(Directions)
Of all the entries below, only the lines from the one with "The predicted pose" up to and including the one with "structure tokens, strides" are to be duplicated exactly.

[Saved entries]
────────────────────────────────────────
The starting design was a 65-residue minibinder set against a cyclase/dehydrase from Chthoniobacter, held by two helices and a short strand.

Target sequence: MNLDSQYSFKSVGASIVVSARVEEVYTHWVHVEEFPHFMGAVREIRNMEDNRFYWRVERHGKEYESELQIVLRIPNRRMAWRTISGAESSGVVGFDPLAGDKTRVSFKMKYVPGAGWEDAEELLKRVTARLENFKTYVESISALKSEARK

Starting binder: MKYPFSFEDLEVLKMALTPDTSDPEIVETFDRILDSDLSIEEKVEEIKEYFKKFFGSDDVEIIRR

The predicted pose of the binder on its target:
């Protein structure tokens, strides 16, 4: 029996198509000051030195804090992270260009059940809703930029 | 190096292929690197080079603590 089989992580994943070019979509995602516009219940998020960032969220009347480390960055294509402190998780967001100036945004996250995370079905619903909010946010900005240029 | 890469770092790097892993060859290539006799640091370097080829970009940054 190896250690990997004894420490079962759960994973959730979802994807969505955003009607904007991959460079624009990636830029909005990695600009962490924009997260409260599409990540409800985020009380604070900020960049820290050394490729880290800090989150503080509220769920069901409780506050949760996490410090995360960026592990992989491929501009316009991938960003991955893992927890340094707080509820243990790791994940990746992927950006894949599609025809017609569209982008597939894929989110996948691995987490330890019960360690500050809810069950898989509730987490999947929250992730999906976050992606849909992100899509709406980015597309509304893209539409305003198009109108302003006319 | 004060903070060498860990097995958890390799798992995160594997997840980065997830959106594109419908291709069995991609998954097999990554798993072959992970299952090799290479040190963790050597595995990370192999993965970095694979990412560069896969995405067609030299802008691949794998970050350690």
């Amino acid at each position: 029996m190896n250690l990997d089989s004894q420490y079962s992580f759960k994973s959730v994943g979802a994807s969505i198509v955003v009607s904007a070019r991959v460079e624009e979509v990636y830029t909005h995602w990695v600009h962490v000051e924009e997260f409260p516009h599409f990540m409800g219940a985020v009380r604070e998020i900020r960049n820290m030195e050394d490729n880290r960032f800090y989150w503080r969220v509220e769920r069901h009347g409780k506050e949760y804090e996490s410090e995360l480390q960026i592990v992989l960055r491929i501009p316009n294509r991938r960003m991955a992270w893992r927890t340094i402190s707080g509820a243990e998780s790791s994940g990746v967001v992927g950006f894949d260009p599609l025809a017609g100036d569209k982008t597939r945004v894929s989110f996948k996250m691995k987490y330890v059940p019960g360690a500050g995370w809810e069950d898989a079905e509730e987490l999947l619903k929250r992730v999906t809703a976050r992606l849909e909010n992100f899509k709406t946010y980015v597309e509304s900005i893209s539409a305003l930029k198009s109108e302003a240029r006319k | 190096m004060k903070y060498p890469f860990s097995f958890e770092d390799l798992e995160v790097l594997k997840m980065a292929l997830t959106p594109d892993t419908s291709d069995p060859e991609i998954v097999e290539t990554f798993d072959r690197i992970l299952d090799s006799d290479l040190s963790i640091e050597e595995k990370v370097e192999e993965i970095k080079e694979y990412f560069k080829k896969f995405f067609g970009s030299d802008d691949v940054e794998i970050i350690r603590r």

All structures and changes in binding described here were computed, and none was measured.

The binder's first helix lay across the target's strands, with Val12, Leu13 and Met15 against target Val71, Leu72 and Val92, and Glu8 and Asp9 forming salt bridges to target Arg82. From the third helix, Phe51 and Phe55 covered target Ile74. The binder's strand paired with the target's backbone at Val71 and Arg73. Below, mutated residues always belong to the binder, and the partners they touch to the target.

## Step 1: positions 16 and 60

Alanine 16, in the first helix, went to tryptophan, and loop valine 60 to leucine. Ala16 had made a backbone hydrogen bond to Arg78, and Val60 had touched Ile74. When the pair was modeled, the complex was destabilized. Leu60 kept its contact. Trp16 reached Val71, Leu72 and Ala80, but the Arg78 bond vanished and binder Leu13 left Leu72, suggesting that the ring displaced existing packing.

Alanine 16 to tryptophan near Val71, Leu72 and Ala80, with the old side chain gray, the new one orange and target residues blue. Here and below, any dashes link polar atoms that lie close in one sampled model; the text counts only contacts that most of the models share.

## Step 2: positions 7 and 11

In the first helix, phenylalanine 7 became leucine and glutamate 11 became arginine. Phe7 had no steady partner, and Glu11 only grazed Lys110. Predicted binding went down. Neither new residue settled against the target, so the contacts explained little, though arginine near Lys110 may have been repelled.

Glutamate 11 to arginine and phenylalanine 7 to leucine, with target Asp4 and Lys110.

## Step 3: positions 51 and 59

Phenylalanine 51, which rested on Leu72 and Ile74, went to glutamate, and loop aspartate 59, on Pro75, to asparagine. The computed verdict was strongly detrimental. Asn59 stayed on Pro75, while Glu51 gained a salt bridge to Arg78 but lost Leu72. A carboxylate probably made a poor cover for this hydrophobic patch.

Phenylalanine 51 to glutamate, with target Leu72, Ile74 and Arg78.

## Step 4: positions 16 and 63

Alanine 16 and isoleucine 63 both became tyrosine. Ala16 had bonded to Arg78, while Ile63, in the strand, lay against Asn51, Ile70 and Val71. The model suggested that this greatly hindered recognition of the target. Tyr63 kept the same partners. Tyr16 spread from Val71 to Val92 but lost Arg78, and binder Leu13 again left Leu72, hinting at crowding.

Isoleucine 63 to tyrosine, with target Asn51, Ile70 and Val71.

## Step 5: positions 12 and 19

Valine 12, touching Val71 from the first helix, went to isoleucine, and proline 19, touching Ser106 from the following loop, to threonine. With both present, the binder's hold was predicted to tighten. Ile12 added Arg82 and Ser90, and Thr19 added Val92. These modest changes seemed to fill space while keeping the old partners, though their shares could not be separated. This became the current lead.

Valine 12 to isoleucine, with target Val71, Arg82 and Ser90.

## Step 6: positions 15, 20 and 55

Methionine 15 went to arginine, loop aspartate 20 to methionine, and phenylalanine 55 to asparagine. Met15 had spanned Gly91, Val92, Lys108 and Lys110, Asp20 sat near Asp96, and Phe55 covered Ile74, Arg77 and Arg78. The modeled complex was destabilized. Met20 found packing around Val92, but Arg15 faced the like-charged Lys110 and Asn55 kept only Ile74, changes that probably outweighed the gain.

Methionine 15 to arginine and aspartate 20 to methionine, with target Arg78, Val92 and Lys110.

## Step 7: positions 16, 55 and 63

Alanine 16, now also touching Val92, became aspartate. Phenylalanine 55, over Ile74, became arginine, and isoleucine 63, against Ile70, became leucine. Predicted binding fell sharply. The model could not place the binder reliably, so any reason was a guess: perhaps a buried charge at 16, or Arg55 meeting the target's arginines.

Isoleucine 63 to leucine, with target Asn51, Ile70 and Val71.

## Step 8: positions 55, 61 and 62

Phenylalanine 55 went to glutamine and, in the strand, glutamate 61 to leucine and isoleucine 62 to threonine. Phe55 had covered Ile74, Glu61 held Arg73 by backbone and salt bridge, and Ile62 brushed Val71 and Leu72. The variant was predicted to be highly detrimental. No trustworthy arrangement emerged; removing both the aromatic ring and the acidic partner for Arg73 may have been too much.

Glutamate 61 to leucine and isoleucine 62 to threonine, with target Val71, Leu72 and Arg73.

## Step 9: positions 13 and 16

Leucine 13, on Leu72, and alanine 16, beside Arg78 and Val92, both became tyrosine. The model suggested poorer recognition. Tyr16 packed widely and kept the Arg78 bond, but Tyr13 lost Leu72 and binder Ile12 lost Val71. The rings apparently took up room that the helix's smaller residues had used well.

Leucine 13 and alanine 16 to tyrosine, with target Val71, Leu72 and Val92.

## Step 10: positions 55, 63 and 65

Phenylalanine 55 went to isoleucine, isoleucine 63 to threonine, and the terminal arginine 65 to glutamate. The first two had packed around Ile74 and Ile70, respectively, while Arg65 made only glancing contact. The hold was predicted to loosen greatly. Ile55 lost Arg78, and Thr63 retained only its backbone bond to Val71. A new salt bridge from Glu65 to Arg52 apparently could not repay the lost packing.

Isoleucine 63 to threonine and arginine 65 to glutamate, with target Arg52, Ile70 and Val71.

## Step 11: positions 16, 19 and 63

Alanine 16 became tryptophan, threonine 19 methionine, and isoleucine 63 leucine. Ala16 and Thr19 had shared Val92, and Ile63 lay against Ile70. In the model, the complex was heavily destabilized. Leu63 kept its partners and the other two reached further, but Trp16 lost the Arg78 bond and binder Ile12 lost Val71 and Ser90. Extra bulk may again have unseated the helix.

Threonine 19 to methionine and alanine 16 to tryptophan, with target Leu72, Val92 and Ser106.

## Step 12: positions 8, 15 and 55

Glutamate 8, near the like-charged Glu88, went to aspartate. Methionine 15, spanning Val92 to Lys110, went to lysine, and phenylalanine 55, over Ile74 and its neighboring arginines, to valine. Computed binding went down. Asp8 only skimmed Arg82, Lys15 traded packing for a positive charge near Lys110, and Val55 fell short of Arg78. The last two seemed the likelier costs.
────────────────────────────────────────
(Solved problem)
The predicted pose of the binder on its target:
């Protein structure tokens, strides 16, 4: 029996198509000051030195804090992270260009059940809703930029 | 190096292929690197080079603590 089989992580994943070019979509995602516009219940998020960032969220009347480390960055294509402190998780967001100036945004996250995370079905619903909010946010900005240029 | 890469770092790097892993060859290539006799640091370097080829970009940054 190896250690990997004894420490079962759960994973959730979802994807969505955003009607904007991959460079624009990636830029909005990695600009962490924009997260409260599409990540409800985020009380604070900020960049820290050394490729880290800090989150503080509220769920069901409780506050949760996490410090995360960026592990992989491929501009316009991938960003991955893992927890340094707080509820243990790791994940990746992927950006894949599609025809017609569209982008597939894929989110996948691995987490330890019960360690500050809810069950898989509730987490999947929250992730999906976050992606849909992100899509709406980015597309509304893209539409305003198009109108302003006319 | 004060903070060498860990097995958890390799798992995160594997997840980065997830959106594109419908291709069995991609998954097999990554798993072959992970299952090799290479040190963790050597595995990370192999993965970095694979990412560069896969995405067609030299802008691949794998970050350690």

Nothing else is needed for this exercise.